Oh, and lol "absent things which make one person better than another at this skill, both are equal". I mean, yes, that's valid, but the premise makes the argument absurd.
And sure, the greatest sanxian player in the East has Charisma 5 and Performance 5 and a (Sanxian +3) specialty. But that doesn't change the fact that everyone is pretty much expected to start with Dexterity 5, Combat Ability 5 (Specialty +3) or at a similarly high level of proficiency, with a serious charm investment to back up the dots. Requiring people to shoulder the burden of beginning play as "their actual concept + Dawn level skill in one or more aspects of combat" is a flaw in the system.

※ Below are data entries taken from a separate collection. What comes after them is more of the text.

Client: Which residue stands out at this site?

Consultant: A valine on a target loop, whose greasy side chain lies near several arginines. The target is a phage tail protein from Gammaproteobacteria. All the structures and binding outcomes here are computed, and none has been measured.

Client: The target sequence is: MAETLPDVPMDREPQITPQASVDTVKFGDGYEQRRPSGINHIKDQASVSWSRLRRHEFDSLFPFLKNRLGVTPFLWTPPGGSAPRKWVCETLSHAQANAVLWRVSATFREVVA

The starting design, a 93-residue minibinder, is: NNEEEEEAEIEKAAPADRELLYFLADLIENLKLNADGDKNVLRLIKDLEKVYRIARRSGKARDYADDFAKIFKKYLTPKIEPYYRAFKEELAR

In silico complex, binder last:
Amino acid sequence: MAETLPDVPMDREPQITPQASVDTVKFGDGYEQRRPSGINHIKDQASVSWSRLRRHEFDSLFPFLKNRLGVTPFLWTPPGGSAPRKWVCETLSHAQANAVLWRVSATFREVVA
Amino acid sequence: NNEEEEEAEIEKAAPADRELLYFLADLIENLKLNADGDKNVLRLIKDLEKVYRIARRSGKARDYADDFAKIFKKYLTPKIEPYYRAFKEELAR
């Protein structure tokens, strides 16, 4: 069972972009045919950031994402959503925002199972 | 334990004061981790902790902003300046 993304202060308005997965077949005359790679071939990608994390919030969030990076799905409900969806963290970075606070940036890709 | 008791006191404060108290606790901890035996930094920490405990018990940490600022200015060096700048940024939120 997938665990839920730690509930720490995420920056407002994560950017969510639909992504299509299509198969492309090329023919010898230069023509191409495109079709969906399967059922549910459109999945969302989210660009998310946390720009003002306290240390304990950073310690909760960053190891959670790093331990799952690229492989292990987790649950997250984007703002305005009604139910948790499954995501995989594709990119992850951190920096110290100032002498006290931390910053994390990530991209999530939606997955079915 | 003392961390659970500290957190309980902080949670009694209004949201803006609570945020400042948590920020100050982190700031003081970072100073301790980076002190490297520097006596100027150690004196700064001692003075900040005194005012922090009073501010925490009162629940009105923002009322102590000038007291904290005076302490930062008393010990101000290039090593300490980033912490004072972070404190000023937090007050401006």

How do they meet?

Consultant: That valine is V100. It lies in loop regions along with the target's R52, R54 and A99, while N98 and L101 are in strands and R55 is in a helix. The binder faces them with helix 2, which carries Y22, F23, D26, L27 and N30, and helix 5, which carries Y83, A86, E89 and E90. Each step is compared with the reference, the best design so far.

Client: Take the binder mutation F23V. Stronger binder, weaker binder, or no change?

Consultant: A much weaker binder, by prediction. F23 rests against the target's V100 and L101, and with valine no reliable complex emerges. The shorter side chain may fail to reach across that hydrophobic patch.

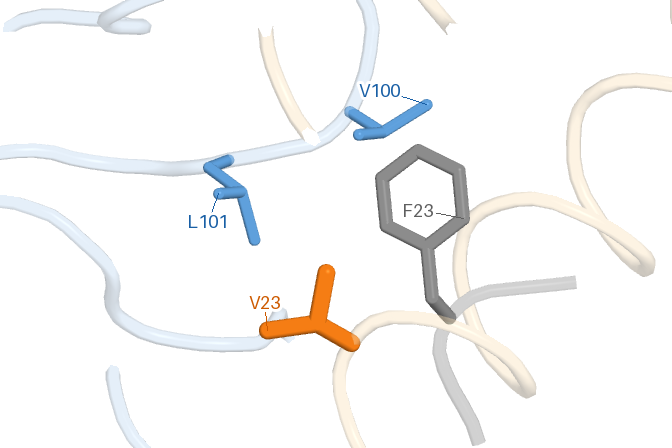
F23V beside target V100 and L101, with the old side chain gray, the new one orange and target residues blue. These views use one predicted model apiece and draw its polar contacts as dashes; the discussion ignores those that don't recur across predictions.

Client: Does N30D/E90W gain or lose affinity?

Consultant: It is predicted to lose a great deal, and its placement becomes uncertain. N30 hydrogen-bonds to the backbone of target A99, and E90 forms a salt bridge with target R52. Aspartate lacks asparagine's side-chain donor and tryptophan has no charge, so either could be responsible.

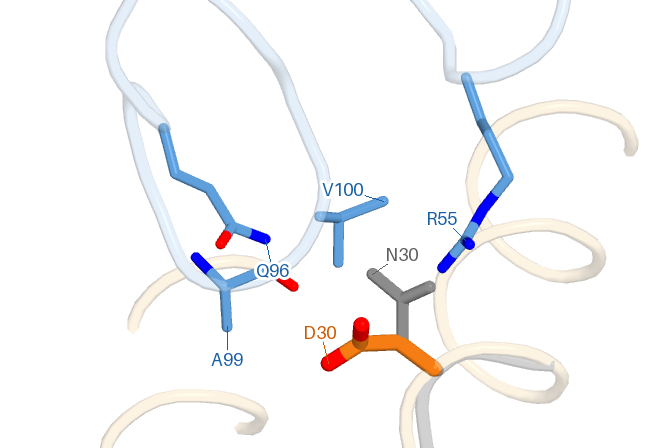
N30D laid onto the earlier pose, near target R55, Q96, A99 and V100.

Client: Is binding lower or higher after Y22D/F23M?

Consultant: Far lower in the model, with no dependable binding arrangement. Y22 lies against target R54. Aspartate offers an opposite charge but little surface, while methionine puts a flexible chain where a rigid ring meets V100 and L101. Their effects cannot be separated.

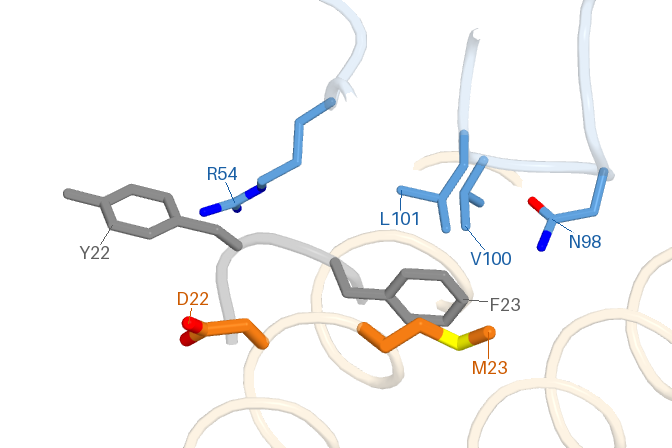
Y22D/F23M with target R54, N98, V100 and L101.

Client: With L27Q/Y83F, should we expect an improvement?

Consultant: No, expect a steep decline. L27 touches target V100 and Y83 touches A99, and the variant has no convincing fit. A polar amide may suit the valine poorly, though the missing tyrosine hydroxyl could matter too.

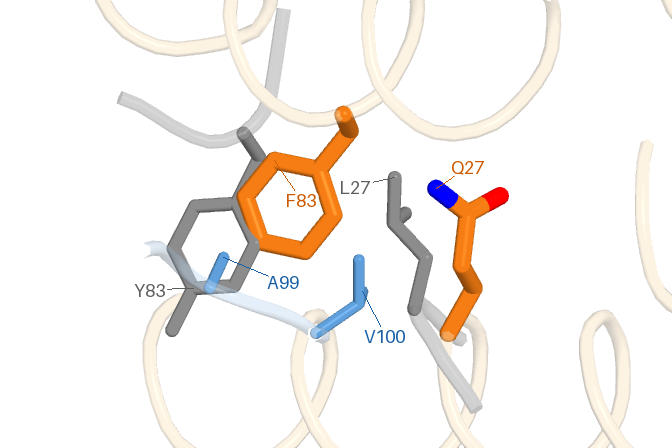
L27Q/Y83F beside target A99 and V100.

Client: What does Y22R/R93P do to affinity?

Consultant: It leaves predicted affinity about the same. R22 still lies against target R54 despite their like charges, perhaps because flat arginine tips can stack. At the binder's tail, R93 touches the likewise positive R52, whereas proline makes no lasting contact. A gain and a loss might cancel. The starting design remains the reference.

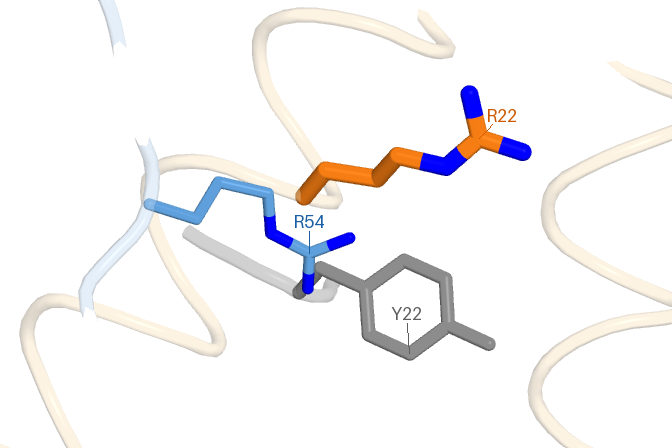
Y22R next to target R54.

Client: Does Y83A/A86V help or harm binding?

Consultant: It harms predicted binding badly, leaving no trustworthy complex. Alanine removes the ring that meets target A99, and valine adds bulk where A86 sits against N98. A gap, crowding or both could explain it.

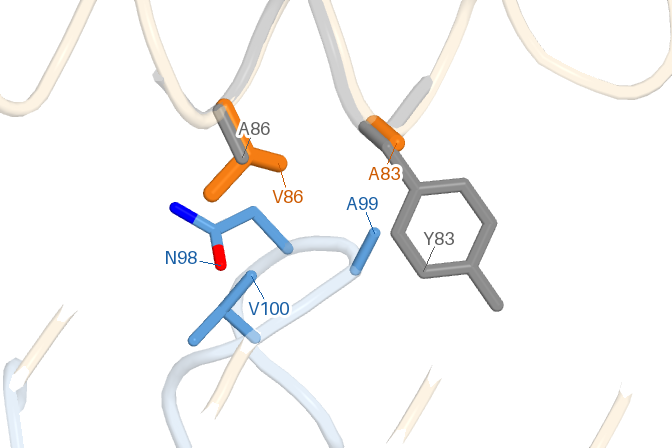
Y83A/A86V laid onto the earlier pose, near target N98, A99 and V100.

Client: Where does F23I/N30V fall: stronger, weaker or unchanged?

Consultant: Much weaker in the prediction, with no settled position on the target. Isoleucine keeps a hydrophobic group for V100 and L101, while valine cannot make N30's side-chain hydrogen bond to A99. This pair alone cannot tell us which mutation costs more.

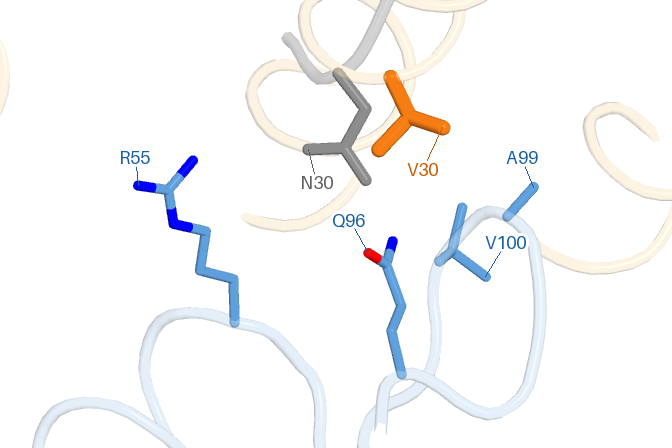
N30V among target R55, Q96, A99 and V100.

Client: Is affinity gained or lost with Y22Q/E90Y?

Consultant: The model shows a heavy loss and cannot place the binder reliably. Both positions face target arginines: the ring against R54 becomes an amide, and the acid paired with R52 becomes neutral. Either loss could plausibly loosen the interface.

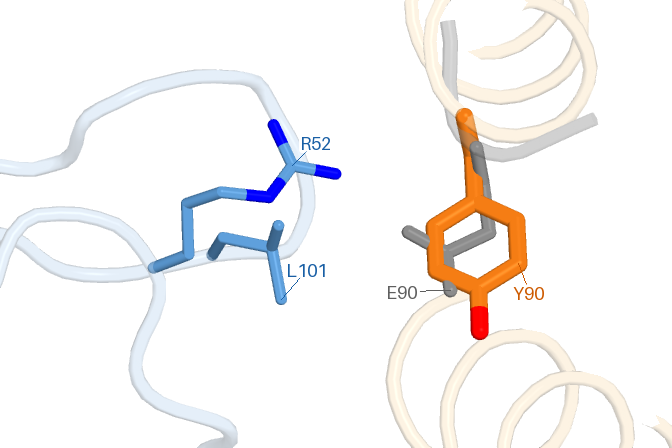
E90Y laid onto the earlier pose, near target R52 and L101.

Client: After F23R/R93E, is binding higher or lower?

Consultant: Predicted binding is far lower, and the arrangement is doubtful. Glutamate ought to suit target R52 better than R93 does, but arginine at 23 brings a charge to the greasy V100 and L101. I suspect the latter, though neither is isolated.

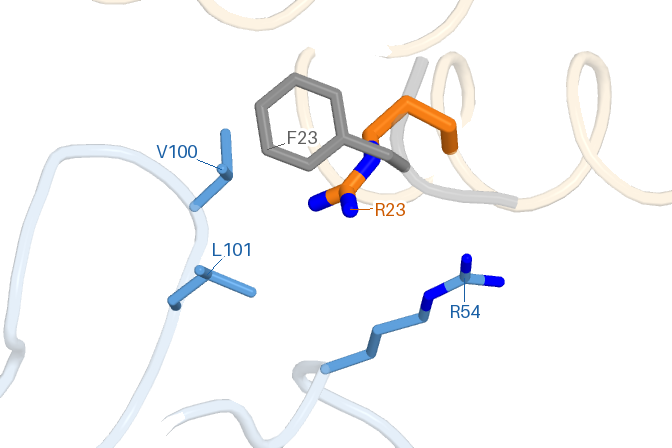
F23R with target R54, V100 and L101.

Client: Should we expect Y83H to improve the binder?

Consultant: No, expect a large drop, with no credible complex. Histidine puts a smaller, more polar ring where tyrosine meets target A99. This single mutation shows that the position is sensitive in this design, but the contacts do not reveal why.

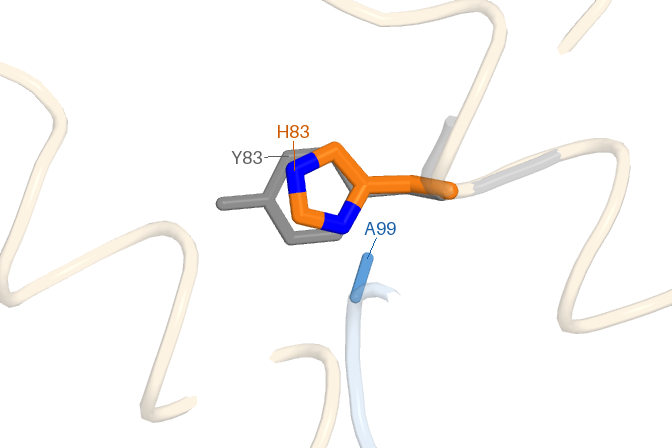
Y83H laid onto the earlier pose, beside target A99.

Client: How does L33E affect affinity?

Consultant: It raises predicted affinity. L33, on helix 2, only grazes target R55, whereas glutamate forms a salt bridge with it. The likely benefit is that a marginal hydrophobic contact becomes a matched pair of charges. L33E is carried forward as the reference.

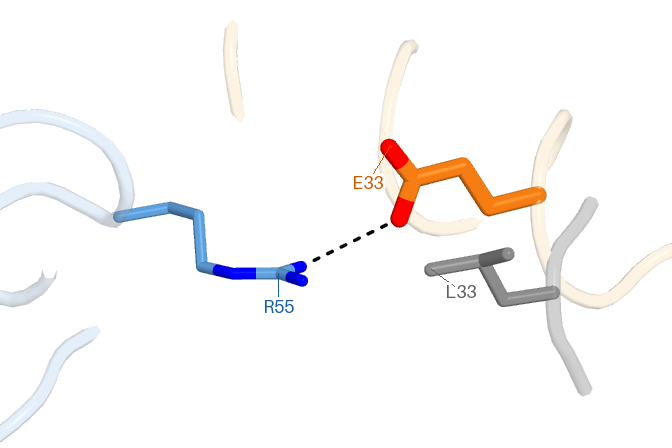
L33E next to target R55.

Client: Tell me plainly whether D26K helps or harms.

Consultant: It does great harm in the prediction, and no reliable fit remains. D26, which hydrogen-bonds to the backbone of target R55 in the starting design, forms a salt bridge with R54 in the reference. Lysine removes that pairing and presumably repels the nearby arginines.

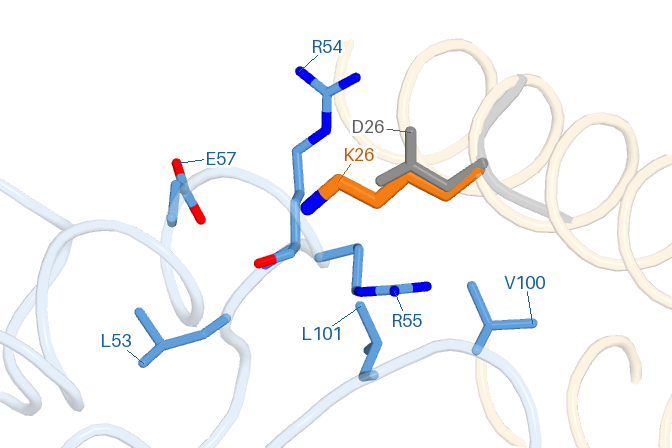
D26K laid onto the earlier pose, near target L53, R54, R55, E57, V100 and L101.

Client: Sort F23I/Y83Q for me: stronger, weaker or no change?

I've played in enough games where everyone. regardless of their actual character concept, happens to be as agile and beautiful and willful and as skilled at combat as a human has the potential to be, simply because Dex 5, App 5, Combat Ability 5, Willpower 10 are cheap buys at chargen. Righteous Preacher? Peerless Kung Fu. Librarian Sorcerer? Well they also happen to be a swordmaster! I just want to play a Cunning Courtier, not one who is also an Assassin, but when everyone is kitted out for combat I have to be kitted out as well.
There are two things here. First, a non-insignificant part of that assumption is the XP/BP divide. If you change that, it becomes much less difficult to have non-5's in core areas. Dex and willpower still have weight behind them due to being god stats (Dex is king in combat and many out of combat applications, willpower gives you motes, mental defenses, mental health bars, charm costs, etc). Especially if you go to a full xp system, where getting that 5 in an attribute or ability costs a lot.

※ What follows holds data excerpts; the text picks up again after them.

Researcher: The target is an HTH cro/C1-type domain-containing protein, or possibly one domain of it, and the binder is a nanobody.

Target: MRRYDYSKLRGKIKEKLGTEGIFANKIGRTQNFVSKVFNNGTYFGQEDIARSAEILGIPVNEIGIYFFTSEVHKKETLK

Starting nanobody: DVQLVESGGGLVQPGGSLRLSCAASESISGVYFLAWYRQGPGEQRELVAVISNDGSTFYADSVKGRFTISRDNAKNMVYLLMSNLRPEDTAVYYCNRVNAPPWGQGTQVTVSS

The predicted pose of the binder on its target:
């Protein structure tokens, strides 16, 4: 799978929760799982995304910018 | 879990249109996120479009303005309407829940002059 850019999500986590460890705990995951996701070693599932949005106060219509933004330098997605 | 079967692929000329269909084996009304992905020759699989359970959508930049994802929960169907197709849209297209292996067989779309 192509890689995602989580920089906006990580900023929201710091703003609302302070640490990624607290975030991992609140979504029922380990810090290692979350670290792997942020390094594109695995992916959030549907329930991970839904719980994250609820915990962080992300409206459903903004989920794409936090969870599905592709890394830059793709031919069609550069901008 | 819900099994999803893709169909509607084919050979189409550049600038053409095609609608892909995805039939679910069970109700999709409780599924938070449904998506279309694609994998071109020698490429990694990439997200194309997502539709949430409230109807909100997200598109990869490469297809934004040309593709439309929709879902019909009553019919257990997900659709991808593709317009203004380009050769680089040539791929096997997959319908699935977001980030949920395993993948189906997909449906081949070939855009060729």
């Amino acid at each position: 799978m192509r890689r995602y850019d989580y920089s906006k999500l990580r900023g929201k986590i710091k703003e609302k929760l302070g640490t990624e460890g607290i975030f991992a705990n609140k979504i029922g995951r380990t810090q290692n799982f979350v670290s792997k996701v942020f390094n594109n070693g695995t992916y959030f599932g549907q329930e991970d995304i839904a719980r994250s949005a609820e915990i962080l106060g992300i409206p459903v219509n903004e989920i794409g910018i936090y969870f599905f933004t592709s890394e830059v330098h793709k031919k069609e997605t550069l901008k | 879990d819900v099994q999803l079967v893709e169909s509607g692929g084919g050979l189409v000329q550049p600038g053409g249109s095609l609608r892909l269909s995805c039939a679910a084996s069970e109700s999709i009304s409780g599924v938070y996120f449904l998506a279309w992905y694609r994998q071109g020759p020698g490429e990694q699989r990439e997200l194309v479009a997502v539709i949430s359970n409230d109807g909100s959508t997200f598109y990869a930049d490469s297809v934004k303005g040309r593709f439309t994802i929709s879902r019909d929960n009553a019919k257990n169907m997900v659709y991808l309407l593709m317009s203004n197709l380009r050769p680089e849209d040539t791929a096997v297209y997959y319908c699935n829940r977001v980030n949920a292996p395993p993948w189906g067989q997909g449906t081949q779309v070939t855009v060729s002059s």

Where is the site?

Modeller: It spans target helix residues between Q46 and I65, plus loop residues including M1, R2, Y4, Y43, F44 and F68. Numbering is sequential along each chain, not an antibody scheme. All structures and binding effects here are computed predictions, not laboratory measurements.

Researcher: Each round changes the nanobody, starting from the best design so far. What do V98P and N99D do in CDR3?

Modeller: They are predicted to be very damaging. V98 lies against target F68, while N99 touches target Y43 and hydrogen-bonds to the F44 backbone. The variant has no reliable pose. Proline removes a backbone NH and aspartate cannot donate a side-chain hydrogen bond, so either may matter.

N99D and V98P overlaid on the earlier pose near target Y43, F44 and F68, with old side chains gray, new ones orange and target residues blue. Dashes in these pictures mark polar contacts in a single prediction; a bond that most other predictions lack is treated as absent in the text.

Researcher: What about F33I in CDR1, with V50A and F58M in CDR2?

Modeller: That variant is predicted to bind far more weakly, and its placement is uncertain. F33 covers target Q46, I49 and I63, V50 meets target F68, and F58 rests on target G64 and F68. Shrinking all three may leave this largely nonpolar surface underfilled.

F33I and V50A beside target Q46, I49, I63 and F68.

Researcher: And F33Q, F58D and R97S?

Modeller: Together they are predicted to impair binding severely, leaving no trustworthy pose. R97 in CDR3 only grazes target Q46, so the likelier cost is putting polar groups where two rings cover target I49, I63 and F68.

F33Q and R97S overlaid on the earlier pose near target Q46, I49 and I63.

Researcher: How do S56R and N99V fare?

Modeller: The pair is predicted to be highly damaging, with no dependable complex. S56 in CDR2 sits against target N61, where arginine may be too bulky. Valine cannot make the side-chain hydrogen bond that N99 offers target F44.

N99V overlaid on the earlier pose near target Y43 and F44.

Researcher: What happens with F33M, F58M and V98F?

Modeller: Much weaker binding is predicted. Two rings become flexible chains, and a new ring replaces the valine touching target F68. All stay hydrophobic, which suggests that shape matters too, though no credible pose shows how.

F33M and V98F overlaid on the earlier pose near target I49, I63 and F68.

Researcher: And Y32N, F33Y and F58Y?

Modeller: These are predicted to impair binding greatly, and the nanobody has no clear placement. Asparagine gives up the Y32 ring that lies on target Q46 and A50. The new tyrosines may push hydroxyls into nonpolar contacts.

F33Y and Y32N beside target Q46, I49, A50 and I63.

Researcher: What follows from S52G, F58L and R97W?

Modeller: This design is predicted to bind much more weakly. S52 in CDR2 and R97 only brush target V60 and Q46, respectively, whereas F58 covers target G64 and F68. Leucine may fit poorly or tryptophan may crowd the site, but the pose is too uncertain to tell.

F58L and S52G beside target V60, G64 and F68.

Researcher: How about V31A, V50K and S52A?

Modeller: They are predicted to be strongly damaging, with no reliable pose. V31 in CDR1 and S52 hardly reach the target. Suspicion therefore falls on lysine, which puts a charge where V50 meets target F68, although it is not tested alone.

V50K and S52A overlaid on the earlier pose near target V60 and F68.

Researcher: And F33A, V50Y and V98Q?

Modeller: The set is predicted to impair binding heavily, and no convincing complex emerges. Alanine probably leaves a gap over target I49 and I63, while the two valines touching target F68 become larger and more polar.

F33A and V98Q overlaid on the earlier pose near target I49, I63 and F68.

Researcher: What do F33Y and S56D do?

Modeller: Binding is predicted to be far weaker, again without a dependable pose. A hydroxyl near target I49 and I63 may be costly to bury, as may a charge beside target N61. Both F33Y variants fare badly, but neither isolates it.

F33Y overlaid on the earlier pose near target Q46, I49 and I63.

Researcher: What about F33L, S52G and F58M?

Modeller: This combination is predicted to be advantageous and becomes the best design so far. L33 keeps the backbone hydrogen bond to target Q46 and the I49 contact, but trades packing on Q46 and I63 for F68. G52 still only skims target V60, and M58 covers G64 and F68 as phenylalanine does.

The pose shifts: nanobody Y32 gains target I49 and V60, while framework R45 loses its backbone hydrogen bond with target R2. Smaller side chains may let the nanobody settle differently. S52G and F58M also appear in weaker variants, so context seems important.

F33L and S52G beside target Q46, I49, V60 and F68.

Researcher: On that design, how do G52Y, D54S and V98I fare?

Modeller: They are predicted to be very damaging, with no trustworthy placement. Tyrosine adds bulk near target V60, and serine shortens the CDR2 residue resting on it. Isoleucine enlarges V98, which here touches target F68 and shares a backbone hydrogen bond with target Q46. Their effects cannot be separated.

Second, it's pretty easy to not do combat at that level. How much depends in your ST, but even for pretty hardline "I'm going to run the world as full of extremely competent people" ST's there's plenty for players who aren't at max mundane skill level to face, and at most it means that certain high level fights need to be avoided or set up in such a way that it's not a white room fight. I mean, remember, non-solars exist in the game, and they have lower dice limits. The fact that they can overcome challenges means that the Maximum solar dice cap isn't strictly necessary. Hell, mortals are a thing, and they too can overcome stuff. It makes combat easier, especially against weaker foes, but that doesn't need to be a given.
This is especially true if one person on the team is combat focused. Yes, they're combat focused and will be able to fight things evenly that you can't. That doesn't mean that suddenly you need to get to their level. That just means that you won't be fighting the same things that they are evenly.
Yes, a lot of people will go 5+5+3 with large combat suites, but that's because a lot of people find combat, or the idea of combat, fun, and thus want to be able to do a lot in combat.
An actual samurai would be skilled in Melee and Archery. Achilles invested in Melee and Thrown. I can continue, but instead I will just acknowledge that, yes, this can be a problem, because despite real-life examples almost always have two ways they used weapons we tend to just invest in one, but it's part of why the Martial keyword was created.
I know I don't have to tell you this, but to make a point: don't forget War, Athletics, Awareness, Dodge, Ride, and Resistance at minimum.
Combat skills are important for combat, yes. But if you had a character who was 100% in Melee and a character who also had a mix of other combat related skills, well, I could easily see the more rounded character doing significantly better (hell, in 2ed the 2/7 filter relies on some of those other abilities).